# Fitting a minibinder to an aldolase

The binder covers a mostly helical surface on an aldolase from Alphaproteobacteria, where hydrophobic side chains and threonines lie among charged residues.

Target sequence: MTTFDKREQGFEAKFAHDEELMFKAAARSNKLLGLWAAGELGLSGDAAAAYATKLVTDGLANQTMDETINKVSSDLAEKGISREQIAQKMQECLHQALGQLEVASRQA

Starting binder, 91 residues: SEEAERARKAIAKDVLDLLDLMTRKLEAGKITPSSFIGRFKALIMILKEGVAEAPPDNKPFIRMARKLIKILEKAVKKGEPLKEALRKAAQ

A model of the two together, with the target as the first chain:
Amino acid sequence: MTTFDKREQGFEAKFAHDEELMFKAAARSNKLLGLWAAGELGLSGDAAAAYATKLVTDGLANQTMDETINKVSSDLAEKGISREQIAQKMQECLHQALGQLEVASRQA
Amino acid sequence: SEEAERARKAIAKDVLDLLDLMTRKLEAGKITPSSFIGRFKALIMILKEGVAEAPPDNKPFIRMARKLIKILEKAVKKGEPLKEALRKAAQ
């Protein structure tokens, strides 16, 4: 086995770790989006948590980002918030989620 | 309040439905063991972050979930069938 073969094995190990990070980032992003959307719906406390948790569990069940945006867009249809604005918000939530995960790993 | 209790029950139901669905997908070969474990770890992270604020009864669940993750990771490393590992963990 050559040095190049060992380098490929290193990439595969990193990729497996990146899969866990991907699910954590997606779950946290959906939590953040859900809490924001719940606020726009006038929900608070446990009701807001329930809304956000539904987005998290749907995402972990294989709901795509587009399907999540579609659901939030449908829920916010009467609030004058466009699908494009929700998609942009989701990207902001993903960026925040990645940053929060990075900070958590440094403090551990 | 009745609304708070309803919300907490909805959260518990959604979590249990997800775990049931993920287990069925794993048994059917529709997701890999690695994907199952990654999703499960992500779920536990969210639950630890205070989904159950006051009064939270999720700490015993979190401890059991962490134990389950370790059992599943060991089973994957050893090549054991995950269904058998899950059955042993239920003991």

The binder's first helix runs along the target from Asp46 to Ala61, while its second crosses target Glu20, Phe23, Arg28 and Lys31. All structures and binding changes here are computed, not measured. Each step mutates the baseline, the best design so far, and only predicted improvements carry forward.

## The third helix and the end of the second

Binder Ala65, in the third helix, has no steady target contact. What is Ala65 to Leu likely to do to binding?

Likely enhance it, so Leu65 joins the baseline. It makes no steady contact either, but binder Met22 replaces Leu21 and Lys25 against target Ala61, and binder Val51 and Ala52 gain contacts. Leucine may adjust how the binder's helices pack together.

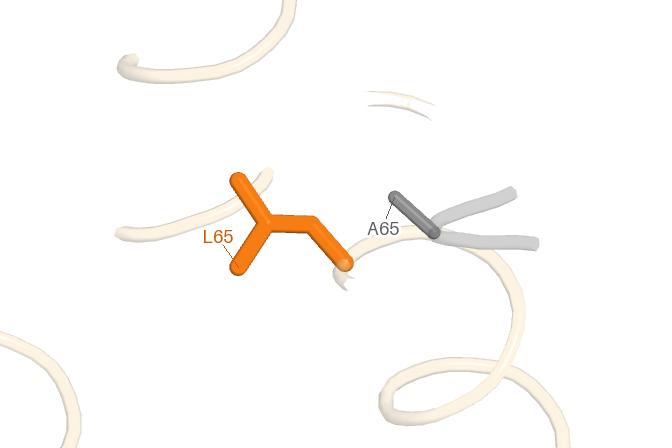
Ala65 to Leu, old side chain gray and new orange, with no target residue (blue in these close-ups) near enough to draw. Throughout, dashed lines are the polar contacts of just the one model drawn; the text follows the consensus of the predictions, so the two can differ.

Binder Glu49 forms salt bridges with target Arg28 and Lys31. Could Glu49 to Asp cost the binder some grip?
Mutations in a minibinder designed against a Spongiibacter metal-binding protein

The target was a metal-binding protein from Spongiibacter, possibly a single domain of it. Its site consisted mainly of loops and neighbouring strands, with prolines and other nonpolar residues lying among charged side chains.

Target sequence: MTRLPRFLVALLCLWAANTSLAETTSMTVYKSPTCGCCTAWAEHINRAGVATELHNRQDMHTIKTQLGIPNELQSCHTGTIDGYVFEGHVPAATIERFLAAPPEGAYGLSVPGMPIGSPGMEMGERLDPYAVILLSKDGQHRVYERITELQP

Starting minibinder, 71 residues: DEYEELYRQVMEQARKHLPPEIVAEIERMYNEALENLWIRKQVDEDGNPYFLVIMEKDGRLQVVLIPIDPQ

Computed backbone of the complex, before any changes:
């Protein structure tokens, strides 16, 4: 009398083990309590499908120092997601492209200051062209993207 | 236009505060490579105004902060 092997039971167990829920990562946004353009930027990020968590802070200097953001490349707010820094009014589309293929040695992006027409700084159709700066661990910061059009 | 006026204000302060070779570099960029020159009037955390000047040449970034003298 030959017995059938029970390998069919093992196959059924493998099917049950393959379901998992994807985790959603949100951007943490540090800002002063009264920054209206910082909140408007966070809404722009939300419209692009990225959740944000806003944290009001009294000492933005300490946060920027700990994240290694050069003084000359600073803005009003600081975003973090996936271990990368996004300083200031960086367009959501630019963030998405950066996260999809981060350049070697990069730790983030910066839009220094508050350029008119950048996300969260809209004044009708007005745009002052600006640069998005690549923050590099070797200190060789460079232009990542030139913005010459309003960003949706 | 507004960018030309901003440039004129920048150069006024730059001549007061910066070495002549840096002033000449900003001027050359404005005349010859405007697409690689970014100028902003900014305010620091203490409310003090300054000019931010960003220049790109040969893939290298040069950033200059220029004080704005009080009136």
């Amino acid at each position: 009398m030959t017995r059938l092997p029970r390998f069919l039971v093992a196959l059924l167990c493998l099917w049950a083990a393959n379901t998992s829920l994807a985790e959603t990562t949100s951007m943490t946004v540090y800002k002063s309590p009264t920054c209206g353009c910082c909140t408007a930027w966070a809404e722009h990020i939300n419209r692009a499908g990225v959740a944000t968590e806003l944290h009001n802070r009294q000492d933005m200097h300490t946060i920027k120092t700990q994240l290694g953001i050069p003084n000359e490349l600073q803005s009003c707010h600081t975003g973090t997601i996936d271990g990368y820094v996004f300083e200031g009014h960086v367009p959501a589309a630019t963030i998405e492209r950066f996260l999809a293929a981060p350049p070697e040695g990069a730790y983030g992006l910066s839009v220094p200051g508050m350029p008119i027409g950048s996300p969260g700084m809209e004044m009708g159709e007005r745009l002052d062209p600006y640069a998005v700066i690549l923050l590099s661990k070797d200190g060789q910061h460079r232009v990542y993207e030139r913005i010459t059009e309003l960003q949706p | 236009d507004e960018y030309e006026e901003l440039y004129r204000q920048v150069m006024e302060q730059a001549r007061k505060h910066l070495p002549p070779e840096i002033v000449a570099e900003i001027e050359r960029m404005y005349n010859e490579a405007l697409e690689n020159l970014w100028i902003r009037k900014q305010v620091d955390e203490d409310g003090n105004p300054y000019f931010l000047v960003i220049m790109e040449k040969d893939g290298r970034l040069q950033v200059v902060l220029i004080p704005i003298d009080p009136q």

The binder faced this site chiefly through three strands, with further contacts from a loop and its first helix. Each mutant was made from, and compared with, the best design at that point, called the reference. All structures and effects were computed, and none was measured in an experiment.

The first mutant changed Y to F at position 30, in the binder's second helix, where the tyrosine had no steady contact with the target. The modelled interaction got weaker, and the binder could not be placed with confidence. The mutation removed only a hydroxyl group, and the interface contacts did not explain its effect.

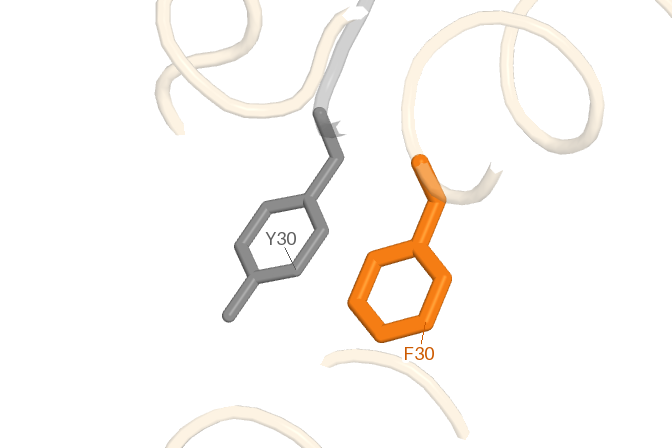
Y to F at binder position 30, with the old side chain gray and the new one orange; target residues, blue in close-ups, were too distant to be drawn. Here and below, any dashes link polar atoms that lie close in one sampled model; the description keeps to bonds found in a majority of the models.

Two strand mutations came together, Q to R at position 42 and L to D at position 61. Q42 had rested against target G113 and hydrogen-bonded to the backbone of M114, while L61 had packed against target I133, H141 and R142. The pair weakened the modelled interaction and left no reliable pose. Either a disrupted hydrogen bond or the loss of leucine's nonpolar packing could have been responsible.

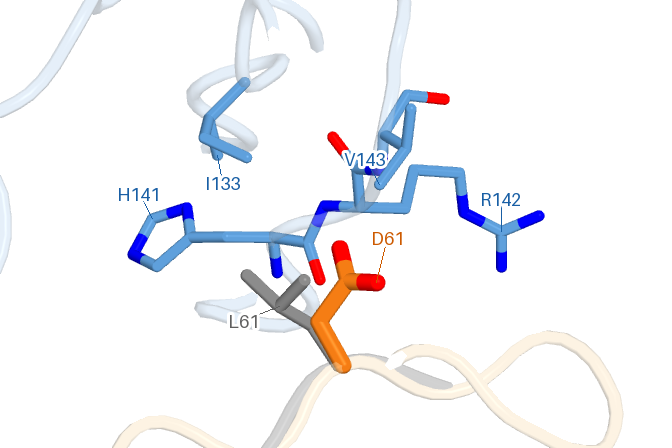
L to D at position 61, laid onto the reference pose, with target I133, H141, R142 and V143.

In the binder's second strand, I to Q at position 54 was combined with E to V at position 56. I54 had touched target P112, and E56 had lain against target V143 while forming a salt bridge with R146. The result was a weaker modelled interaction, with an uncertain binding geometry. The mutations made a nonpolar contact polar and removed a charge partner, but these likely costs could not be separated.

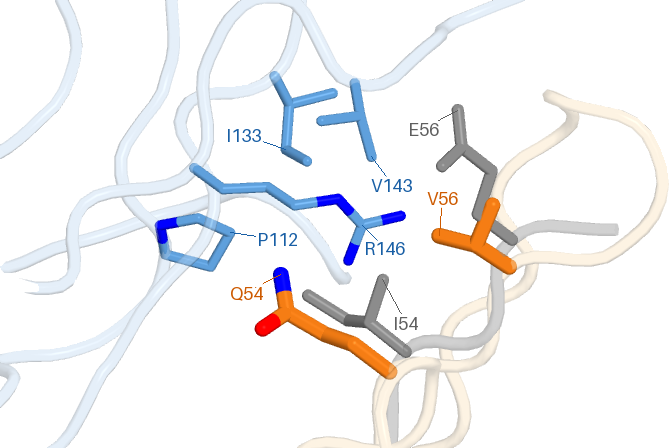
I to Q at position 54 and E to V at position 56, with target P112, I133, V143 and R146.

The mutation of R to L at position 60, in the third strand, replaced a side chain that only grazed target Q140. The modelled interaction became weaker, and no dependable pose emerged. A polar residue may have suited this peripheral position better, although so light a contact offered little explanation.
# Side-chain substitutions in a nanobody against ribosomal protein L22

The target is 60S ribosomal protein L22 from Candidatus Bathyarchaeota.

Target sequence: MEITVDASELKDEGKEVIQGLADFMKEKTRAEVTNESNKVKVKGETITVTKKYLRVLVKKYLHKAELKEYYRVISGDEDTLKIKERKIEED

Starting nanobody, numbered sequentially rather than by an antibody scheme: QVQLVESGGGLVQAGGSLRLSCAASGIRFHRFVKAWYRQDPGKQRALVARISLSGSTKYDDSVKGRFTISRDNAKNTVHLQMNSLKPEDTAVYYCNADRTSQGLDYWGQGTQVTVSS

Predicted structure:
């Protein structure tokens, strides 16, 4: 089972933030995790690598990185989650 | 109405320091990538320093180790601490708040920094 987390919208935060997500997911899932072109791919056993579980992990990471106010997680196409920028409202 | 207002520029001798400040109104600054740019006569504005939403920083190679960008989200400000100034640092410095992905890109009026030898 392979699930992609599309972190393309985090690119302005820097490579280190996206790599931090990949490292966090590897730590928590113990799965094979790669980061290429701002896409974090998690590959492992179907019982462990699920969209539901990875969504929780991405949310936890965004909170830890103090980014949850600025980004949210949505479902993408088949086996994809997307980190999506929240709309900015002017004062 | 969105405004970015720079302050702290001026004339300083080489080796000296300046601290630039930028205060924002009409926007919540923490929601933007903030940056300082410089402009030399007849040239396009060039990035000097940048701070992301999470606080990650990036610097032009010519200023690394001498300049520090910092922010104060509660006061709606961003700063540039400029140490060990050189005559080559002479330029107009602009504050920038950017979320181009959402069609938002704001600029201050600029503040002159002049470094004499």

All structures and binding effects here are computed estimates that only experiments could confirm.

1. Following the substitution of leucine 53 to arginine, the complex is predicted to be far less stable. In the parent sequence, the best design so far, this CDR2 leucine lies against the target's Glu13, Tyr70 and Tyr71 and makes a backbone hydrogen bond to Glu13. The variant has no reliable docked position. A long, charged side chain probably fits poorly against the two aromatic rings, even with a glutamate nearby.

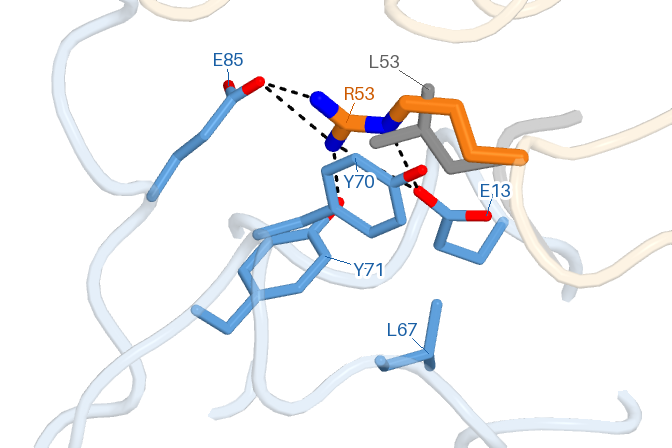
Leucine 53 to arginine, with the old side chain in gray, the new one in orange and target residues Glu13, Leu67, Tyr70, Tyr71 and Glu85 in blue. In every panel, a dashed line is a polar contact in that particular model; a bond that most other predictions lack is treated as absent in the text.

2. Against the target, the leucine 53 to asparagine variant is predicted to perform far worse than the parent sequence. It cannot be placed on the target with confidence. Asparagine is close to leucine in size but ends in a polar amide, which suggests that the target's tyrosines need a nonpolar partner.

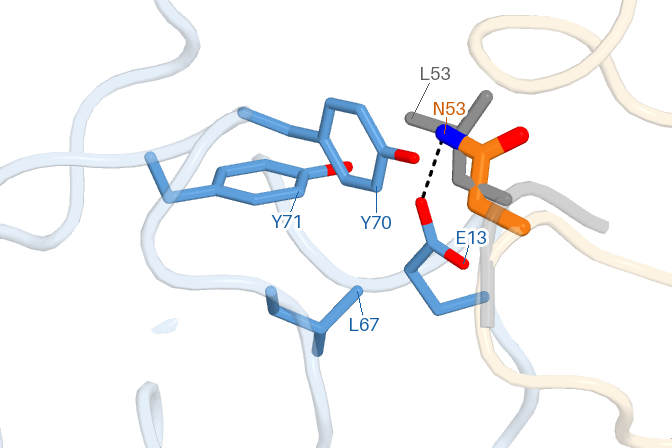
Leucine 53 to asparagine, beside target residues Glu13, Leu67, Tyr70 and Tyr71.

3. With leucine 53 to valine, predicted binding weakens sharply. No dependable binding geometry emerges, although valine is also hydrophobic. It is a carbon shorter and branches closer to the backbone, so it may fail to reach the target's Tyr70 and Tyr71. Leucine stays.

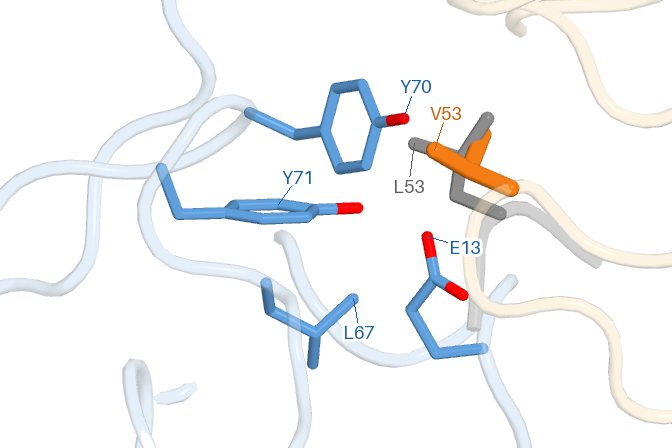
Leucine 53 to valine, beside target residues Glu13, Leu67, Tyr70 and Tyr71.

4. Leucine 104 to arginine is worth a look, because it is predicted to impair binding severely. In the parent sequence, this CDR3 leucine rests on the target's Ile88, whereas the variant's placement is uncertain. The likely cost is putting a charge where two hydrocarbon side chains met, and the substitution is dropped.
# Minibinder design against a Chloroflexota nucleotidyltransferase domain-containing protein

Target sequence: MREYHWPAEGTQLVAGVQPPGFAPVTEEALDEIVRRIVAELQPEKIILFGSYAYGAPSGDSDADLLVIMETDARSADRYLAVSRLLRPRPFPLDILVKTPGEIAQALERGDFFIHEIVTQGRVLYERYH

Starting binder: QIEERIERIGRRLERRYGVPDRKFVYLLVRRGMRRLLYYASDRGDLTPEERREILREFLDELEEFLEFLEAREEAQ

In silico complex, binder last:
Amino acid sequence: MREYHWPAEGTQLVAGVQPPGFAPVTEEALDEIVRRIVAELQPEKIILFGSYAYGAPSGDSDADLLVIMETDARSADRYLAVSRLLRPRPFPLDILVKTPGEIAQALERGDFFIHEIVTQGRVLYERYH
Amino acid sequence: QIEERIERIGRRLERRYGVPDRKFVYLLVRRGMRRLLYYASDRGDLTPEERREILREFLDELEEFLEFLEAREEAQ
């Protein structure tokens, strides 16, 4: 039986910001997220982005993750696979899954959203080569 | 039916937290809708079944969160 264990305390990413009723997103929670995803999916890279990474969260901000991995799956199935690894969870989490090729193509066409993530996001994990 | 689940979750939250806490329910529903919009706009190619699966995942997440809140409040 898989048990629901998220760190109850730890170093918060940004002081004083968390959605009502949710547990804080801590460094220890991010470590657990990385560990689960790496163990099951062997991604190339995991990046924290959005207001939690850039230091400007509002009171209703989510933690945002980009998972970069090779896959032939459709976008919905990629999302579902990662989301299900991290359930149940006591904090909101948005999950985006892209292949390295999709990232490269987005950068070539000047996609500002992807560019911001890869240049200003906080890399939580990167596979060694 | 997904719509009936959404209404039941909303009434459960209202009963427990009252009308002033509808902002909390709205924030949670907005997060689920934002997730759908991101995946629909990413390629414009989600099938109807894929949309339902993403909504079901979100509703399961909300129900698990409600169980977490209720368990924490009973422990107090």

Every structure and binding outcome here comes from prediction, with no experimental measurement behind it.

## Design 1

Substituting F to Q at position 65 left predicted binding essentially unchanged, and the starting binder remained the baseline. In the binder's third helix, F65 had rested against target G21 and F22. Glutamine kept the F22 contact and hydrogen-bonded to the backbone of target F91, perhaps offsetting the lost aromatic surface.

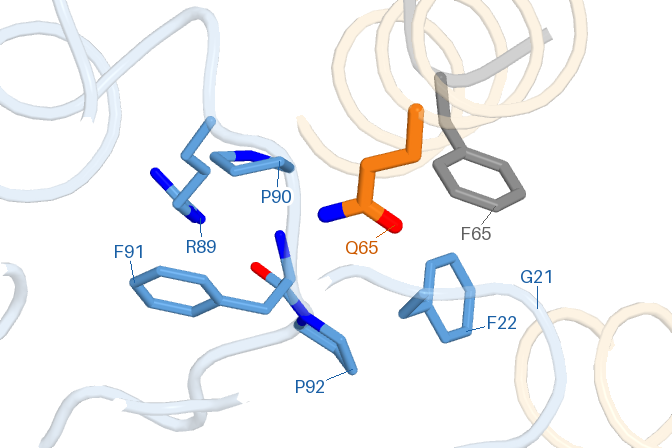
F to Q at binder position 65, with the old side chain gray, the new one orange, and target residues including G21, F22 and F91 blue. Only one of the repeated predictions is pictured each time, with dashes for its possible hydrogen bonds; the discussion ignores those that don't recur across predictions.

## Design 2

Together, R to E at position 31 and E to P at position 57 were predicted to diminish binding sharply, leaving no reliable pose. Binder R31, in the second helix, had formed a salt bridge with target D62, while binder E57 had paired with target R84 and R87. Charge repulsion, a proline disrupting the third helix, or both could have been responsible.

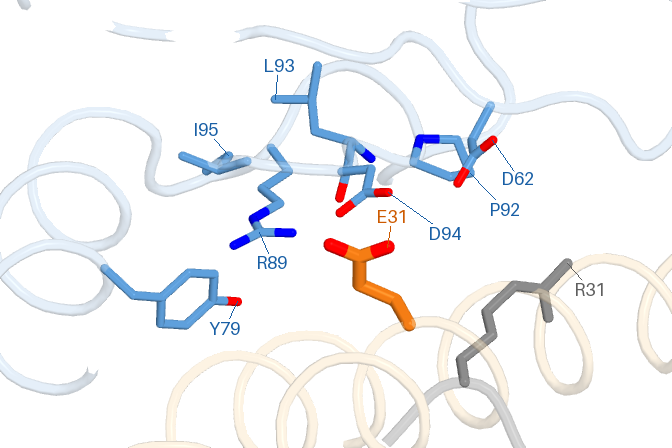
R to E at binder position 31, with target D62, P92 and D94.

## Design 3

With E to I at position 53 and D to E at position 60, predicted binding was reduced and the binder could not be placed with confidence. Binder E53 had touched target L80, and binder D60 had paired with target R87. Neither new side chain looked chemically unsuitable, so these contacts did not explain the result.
■ ■ ■ ■ ■ ■ ■
-- EXERCISE --
Once you have gone through the listing, state the number of lines holding the word "SEEAERARKAIAKDVLDLLDLMTRKLEAGKITPSSFIGRFKALIMILKEGVAEAPPDNKPFIRMARKLIKILEKAVKKGEPLKEALRKAAQ" and nothing else.

-- EXERCISE RESULT --
2